Mr. White represents a particularly compelling portrait of the homo curvatus in se: the human being turned in on the self. David Tracy describes the curvatus in se as the self’s “turning in upon itself…in an ever-subtler dialectic of self-delusion…Through that denial, the self alienates itself as well from nature, history, others, and, in the end, from itself” (Plurality and Ambiguity 74). Mr. White has become so profoundly self-centered that he has undermined every meaningful relationship in his life. Even his children, for whom he got himself into this business, are pawns – witness the conversation he has with Walt Jr., where he reveals his recently returned cancer, which is simply an attempt to keep his son away from Hank and Marie.

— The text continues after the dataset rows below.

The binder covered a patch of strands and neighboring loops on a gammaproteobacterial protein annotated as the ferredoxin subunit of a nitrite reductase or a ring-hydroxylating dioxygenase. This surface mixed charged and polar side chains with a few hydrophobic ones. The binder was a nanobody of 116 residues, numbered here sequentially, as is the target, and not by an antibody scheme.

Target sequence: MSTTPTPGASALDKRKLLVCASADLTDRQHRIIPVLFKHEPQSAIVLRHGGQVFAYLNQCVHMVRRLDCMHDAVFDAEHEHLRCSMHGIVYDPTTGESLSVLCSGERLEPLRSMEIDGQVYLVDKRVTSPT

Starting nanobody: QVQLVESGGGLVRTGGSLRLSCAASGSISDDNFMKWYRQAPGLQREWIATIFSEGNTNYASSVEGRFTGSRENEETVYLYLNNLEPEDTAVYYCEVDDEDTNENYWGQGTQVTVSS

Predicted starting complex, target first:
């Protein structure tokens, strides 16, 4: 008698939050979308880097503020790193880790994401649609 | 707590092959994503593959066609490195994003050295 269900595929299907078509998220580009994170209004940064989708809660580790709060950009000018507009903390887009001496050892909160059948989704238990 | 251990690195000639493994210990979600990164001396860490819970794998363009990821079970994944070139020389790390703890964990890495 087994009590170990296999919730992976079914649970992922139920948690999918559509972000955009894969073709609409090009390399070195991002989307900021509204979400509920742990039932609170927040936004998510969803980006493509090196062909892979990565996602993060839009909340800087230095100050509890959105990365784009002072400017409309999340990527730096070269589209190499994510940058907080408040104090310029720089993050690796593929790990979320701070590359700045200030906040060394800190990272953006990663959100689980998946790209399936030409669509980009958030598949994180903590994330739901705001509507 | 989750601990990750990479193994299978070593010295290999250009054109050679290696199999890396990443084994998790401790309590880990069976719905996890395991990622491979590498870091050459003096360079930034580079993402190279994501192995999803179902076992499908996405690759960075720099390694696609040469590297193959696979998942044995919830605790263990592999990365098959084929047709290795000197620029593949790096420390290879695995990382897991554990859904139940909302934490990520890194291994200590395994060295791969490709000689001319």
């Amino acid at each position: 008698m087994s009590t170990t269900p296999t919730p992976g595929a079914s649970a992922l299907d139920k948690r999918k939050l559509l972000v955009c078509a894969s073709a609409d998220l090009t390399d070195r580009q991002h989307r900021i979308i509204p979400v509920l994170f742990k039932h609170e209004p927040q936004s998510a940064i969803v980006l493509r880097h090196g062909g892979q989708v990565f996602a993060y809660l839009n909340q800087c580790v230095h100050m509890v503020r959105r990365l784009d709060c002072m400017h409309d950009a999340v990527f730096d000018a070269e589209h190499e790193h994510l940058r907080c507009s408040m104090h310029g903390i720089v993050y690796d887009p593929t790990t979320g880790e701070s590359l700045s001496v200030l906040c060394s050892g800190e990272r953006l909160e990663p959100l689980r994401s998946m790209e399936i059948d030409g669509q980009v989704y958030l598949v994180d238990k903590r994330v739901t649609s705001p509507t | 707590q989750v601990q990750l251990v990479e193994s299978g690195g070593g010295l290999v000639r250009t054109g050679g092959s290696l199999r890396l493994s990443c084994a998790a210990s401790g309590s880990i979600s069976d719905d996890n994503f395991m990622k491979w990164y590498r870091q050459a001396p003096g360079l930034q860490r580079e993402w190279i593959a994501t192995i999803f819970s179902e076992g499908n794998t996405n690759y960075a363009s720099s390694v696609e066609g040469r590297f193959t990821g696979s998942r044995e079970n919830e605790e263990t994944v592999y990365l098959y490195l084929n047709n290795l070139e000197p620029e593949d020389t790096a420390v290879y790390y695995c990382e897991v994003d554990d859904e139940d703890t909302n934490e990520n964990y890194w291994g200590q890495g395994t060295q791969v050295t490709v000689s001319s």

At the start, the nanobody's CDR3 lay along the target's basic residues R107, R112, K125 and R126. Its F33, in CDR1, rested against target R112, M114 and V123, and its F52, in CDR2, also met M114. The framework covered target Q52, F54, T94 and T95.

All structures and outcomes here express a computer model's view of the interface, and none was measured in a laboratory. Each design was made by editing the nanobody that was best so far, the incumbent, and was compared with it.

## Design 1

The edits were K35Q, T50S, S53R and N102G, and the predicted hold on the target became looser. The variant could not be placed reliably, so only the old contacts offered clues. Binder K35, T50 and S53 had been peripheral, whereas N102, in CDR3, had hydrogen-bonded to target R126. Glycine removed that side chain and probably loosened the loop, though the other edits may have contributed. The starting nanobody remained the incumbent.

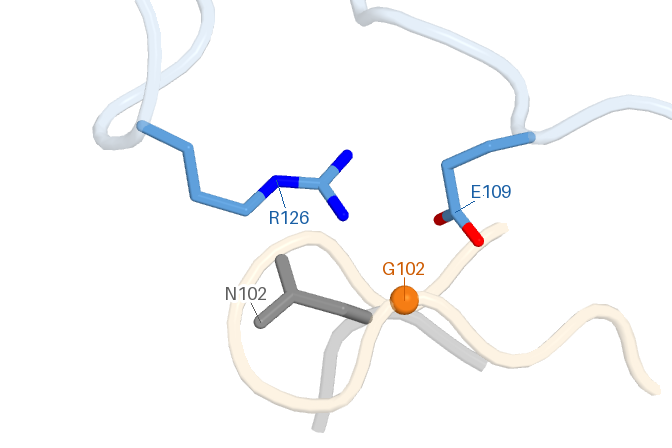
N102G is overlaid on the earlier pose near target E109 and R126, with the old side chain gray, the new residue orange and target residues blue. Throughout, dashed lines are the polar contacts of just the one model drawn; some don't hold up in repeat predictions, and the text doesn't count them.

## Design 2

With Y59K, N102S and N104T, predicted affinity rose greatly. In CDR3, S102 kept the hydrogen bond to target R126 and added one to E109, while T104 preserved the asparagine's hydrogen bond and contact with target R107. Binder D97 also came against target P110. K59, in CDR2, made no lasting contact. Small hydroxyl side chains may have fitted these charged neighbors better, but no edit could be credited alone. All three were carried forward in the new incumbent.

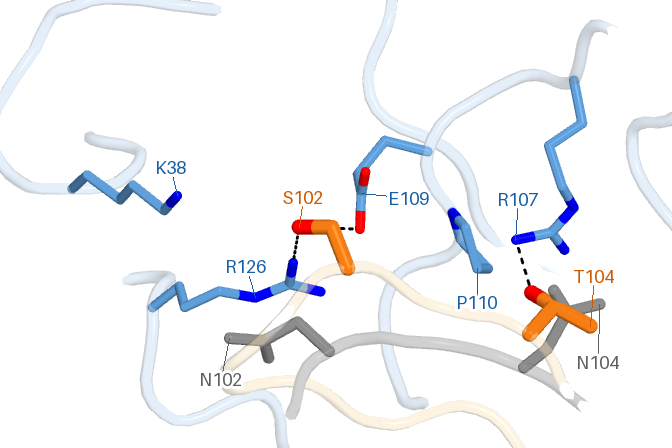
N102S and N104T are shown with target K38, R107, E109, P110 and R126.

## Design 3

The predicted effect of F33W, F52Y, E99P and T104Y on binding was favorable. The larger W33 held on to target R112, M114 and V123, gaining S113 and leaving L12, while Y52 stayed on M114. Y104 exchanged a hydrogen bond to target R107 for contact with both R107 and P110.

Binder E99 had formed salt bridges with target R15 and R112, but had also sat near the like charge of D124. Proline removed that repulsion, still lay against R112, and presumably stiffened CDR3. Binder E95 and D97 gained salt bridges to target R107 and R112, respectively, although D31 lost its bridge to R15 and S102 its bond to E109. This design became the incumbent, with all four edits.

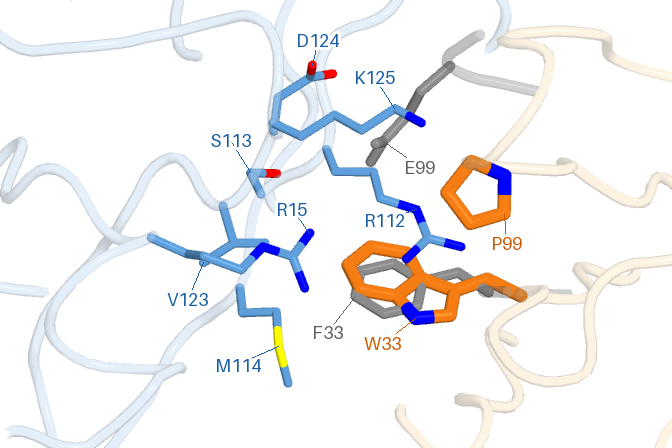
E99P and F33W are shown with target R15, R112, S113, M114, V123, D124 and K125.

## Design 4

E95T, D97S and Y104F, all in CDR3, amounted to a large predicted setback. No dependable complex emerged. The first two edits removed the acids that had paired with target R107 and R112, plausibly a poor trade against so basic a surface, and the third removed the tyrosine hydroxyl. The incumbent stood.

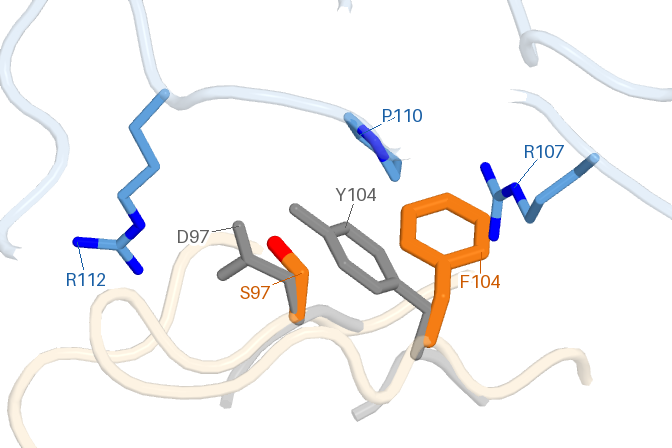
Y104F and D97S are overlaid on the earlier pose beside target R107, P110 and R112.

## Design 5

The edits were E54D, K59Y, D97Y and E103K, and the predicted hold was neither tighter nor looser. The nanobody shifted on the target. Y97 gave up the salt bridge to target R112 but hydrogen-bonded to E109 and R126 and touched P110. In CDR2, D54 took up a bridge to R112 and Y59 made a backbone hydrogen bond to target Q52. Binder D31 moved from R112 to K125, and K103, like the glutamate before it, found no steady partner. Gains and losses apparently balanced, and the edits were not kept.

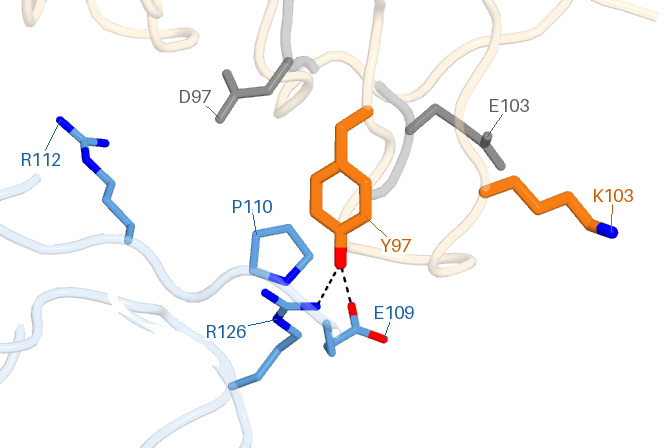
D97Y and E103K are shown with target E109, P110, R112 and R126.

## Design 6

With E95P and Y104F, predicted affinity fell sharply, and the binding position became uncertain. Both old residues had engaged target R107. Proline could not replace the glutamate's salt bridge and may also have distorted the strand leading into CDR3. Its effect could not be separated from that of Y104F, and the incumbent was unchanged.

Series creator Vince Gilligan has described himself as an agnostic, yet he still clings to a commitment to “cosmic justice”: “Because if there is no such thing as cosmic justice, what is the point of being good?” Given his sentiments, it’s hard to imagine the show coming to any conclusion that doesn’t include Mr. White suffering, to some extent, for his crimes. In fact, after the carnage Mr. White has caused, I suspect most viewers see his death as the only ending that would bring both narrative closure and some feeling of justice.

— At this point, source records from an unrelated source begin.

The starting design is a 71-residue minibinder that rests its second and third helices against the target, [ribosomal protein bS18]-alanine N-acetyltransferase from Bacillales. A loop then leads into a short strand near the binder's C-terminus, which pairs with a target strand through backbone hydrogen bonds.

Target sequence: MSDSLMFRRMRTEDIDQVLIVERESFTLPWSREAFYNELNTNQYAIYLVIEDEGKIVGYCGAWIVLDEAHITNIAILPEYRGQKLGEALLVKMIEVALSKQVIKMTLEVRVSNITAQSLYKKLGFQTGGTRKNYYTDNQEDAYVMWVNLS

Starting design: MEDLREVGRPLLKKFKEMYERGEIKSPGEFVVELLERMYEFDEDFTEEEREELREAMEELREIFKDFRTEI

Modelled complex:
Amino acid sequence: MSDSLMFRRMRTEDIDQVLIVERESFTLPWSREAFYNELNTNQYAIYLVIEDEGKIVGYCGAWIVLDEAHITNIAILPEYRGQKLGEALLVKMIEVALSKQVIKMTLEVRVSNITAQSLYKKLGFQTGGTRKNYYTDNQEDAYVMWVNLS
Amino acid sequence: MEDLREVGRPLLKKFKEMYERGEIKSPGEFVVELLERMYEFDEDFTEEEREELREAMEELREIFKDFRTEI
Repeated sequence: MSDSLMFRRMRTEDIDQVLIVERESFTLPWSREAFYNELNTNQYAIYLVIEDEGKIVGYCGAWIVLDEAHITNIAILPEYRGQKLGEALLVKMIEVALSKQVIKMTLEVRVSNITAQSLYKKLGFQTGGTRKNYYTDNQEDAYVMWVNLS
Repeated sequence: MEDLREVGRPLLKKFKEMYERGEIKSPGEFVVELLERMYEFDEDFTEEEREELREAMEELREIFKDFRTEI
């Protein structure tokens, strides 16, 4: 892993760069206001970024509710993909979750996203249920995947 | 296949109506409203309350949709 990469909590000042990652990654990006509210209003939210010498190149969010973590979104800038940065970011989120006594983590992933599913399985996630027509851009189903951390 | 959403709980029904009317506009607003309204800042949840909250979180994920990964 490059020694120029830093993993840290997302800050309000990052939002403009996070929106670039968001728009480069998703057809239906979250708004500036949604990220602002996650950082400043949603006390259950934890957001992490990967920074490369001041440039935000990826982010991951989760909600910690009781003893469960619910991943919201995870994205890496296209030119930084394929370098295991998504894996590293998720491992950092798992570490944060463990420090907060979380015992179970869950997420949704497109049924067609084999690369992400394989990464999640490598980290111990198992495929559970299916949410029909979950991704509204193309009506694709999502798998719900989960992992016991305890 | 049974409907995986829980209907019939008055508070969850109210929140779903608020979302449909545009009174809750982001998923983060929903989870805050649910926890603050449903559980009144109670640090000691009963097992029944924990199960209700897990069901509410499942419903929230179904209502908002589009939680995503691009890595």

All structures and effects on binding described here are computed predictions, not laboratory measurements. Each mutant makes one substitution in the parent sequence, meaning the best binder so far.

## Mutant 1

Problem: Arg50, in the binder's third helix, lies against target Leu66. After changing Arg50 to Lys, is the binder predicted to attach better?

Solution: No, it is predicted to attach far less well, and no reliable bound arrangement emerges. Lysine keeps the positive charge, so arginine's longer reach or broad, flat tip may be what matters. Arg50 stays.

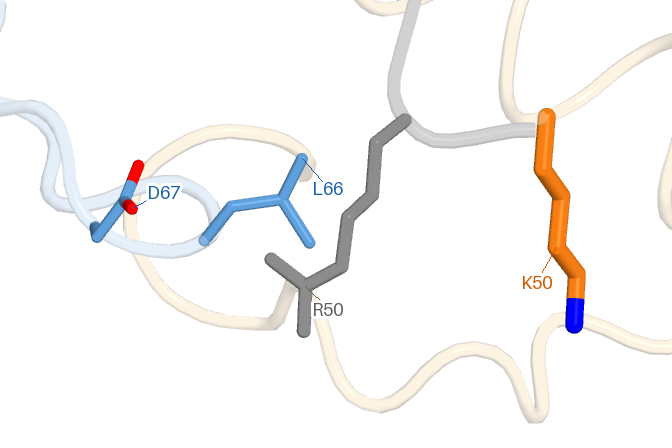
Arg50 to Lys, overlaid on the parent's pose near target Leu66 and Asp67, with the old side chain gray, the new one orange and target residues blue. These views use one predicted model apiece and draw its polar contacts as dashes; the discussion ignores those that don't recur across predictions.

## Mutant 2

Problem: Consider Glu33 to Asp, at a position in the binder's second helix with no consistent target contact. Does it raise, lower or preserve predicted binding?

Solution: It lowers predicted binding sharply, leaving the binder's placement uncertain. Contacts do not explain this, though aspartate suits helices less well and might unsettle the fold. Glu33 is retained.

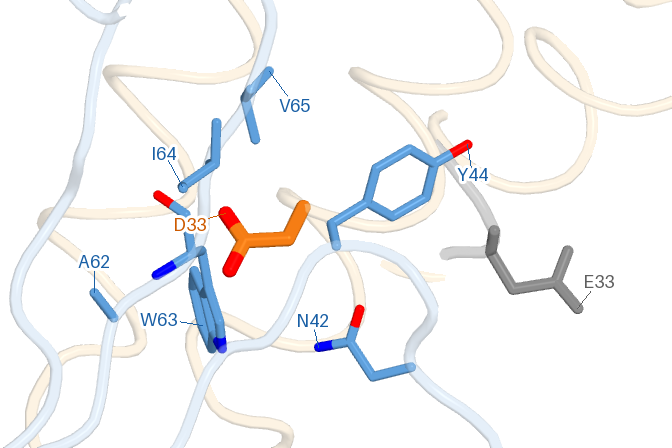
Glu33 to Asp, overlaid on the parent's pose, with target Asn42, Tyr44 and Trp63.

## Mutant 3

But the impossibility of Mr. White’s redemption is not only a narrative certainty. It’s also a story that tells us something about the Christian understanding of how we ought to live. In becoming so twisted in on himself, Mr. White has risked or destroyed the very lives he once held most dear. Love, understood as one’s willing the good of the other, is not twisted in on itself but directed outwards towards the other. The possibility of Walter White’s redemption would rest on his ability to turn away from himself and towards others, dispositions of which he seems to be incapable. And while the rest of us may not be Nobel Prize-winning methamphetamine kingpins, if we too are unwilling to reorient ourselves towards the other, we too might see the desperation, the alienation, the relational failures that have marked the last few seasons of Mr. White’s life.